_Work task:_
Excluding pictures, give the entries again exactly as they appear.

══ Extracted information ══

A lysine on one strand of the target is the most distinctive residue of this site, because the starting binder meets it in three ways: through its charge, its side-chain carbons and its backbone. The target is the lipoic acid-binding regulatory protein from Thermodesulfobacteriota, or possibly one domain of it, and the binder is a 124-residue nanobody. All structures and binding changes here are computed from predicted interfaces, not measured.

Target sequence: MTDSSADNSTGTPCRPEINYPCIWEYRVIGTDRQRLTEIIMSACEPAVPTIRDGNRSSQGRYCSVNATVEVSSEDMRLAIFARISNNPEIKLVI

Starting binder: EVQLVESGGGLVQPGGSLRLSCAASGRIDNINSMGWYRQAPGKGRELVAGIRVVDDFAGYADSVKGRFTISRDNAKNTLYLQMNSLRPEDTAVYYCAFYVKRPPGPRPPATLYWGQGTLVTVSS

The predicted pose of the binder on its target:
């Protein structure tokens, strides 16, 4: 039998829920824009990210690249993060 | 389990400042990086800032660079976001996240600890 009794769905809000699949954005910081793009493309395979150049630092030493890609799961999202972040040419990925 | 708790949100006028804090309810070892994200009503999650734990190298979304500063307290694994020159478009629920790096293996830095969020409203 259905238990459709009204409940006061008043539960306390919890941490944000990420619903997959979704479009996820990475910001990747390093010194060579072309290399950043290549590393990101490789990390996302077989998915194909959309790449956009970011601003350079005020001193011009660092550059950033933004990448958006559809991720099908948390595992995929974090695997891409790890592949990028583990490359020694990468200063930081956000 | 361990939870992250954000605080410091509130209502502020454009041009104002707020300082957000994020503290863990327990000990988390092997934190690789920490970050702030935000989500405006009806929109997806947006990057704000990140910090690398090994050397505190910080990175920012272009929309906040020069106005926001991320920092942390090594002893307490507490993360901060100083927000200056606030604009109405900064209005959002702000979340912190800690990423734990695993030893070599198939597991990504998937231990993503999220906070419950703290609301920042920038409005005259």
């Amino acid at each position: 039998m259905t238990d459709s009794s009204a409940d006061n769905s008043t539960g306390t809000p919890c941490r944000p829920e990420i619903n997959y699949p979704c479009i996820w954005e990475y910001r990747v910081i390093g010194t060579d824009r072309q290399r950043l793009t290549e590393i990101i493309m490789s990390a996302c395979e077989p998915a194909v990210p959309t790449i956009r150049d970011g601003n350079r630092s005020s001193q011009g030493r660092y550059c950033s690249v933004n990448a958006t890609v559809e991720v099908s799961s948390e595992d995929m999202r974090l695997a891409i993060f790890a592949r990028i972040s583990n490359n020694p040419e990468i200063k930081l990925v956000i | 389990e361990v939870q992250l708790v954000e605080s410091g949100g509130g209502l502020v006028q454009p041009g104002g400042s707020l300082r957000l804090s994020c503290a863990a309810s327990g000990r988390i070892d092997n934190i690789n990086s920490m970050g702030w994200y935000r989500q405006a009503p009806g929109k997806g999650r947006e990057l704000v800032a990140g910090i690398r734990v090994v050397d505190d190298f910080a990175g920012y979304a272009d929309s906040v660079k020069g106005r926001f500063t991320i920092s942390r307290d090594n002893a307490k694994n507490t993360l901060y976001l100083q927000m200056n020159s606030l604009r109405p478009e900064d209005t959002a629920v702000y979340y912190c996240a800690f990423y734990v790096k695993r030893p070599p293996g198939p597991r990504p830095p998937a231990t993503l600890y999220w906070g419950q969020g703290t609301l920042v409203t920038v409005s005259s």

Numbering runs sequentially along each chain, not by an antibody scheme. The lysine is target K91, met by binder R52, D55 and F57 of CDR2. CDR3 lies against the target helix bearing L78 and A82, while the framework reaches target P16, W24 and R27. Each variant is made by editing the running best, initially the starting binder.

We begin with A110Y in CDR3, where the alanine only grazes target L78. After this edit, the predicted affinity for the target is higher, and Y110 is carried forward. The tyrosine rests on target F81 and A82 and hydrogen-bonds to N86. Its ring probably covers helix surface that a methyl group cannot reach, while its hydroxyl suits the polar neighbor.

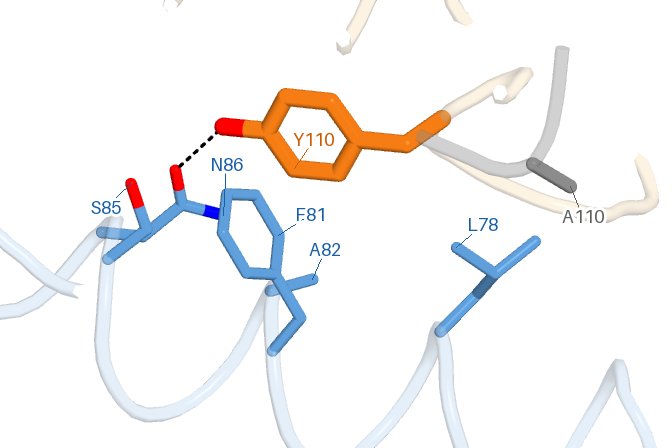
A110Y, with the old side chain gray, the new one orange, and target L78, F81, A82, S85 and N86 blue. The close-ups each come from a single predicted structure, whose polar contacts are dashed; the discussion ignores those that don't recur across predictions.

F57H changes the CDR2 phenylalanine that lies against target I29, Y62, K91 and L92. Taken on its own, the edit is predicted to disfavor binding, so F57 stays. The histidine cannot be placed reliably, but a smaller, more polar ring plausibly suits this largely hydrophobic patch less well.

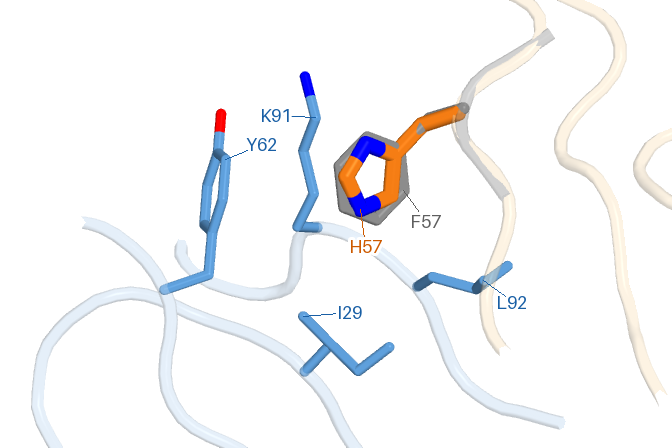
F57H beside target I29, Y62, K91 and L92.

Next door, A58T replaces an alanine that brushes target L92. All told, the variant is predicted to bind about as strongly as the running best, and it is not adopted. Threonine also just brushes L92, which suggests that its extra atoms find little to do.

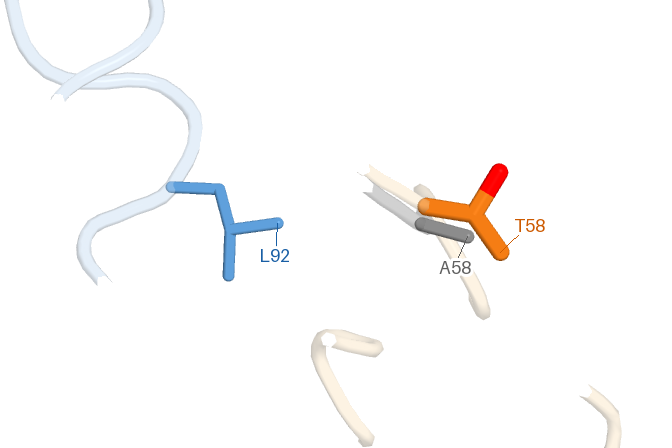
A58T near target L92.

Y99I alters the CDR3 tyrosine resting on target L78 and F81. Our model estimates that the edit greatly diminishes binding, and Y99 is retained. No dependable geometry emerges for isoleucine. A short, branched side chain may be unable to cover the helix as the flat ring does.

═══

_Result of the task:_
A lysine on one strand of the target is the most distinctive residue of this site, because the starting binder meets it in three ways: through its charge, its side-chain carbons and its backbone. The target is the lipoic acid-binding regulatory protein from Thermodesulfobacteriota, or possibly one domain of it, and the binder is a 124-residue nanobody. All structures and binding changes here are computed from predicted interfaces, not measured.

Target sequence: MTDSSADNSTGTPCRPEINYPCIWEYRVIGTDRQRLTEIIMSACEPAVPTIRDGNRSSQGRYCSVNATVEVSSEDMRLAIFARISNNPEIKLVI

Starting binder: EVQLVESGGGLVQPGGSLRLSCAASGRIDNINSMGWYRQAPGKGRELVAGIRVVDDFAGYADSVKGRFTISRDNAKNTLYLQMNSLRPEDTAVYYCAFYVKRPPGPRPPATLYWGQGTLVTVSS

The predicted pose of the binder on its target:
């Protein structure tokens, strides 16, 4: 039998829920824009990210690249993060 | 389990400042990086800032660079976001996240600890 009794769905809000699949954005910081793009493309395979150049630092030493890609799961999202972040040419990925 | 708790949100006028804090309810070892994200009503999650734990190298979304500063307290694994020159478009629920790096293996830095969020409203 259905238990459709009204409940006061008043539960306390919890941490944000990420619903997959979704479009996820990475910001990747390093010194060579072309290399950043290549590393990101490789990390996302077989998915194909959309790449956009970011601003350079005020001193011009660092550059950033933004990448958006559809991720099908948390595992995929974090695997891409790890592949990028583990490359020694990468200063930081956000 | 361990939870992250954000605080410091509130209502502020454009041009104002707020300082957000994020503290863990327990000990988390092997934190690789920490970050702030935000989500405006009806929109997806947006990057704000990140910090690398090994050397505190910080990175920012272009929309906040020069106005926001991320920092942390090594002893307490507490993360901060100083927000200056606030604009109405900064209005959002702000979340912190800690990423734990695993030893070599198939597991990504998937231990993503999220906070419950703290609301920042920038409005005259």
């Amino acid at each position: 039998m259905t238990d459709s009794s009204a409940d006061n769905s008043t539960g306390t809000p919890c941490r944000p829920e990420i619903n997959y699949p979704c479009i996820w954005e990475y910001r990747v910081i390093g010194t060579d824009r072309q290399r950043l793009t290549e590393i990101i493309m490789s990390a996302c395979e077989p998915a194909v990210p959309t790449i956009r150049d970011g601003n350079r630092s005020s001193q011009g030493r660092y550059c950033s690249v933004n990448a958006t890609v559809e991720v099908s799961s948390e595992d995929m999202r974090l695997a891409i993060f790890a592949r990028i972040s583990n490359n020694p040419e990468i200063k930081l990925v956000i | 389990e361990v939870q992250l708790v954000e605080s410091g949100g509130g209502l502020v006028q454009p041009g104002g400042s707020l300082r957000l804090s994020c503290a863990a309810s327990g000990r988390i070892d092997n934190i690789n990086s920490m970050g702030w994200y935000r989500q405006a009503p009806g929109k997806g999650r947006e990057l704000v800032a990140g910090i690398r734990v090994v050397d505190d190298f910080a990175g920012y979304a272009d929309s906040v660079k020069g106005r926001f500063t991320i920092s942390r307290d090594n002893a307490k694994n507490t993360l901060y976001l100083q927000m200056n020159s606030l604009r109405p478009e900064d209005t959002a629920v702000y979340y912190c996240a800690f990423y734990v790096k695993r030893p070599p293996g198939p597991r990504p830095p998937a231990t993503l600890y999220w906070g419950q969020g703290t609301l920042v409203t920038v409005s005259s």

Numbering runs sequentially along each chain, not by an antibody scheme. The lysine is target K91, met by binder R52, D55 and F57 of CDR2. CDR3 lies against the target helix bearing L78 and A82, while the framework reaches target P16, W24 and R27. Each variant is made by editing the running best, initially the starting binder.

We begin with A110Y in CDR3, where the alanine only grazes target L78. After this edit, the predicted affinity for the target is higher, and Y110 is carried forward. The tyrosine rests on target F81 and A82 and hydrogen-bonds to N86. Its ring probably covers helix surface that a methyl group cannot reach, while its hydroxyl suits the polar neighbor.

A110Y, with the old side chain gray, the new one orange, and target L78, F81, A82, S85 and N86 blue. The close-ups each come from a single predicted structure, whose polar contacts are dashed; the discussion ignores those that don't recur across predictions.

F57H changes the CDR2 phenylalanine that lies against target I29, Y62, K91 and L92. Taken on its own, the edit is predicted to disfavor binding, so F57 stays. The histidine cannot be placed reliably, but a smaller, more polar ring plausibly suits this largely hydrophobic patch less well.

F57H beside target I29, Y62, K91 and L92.

Next door, A58T replaces an alanine that brushes target L92. All told, the variant is predicted to bind about as strongly as the running best, and it is not adopted. Threonine also just brushes L92, which suggests that its extra atoms find little to do.

A58T near target L92.

Y99I alters the CDR3 tyrosine resting on target L78 and F81. Our model estimates that the edit greatly diminishes binding, and Y99 is retained. No dependable geometry emerges for isoleucine. A short, branched side chain may be unable to cover the helix as the flat ring does.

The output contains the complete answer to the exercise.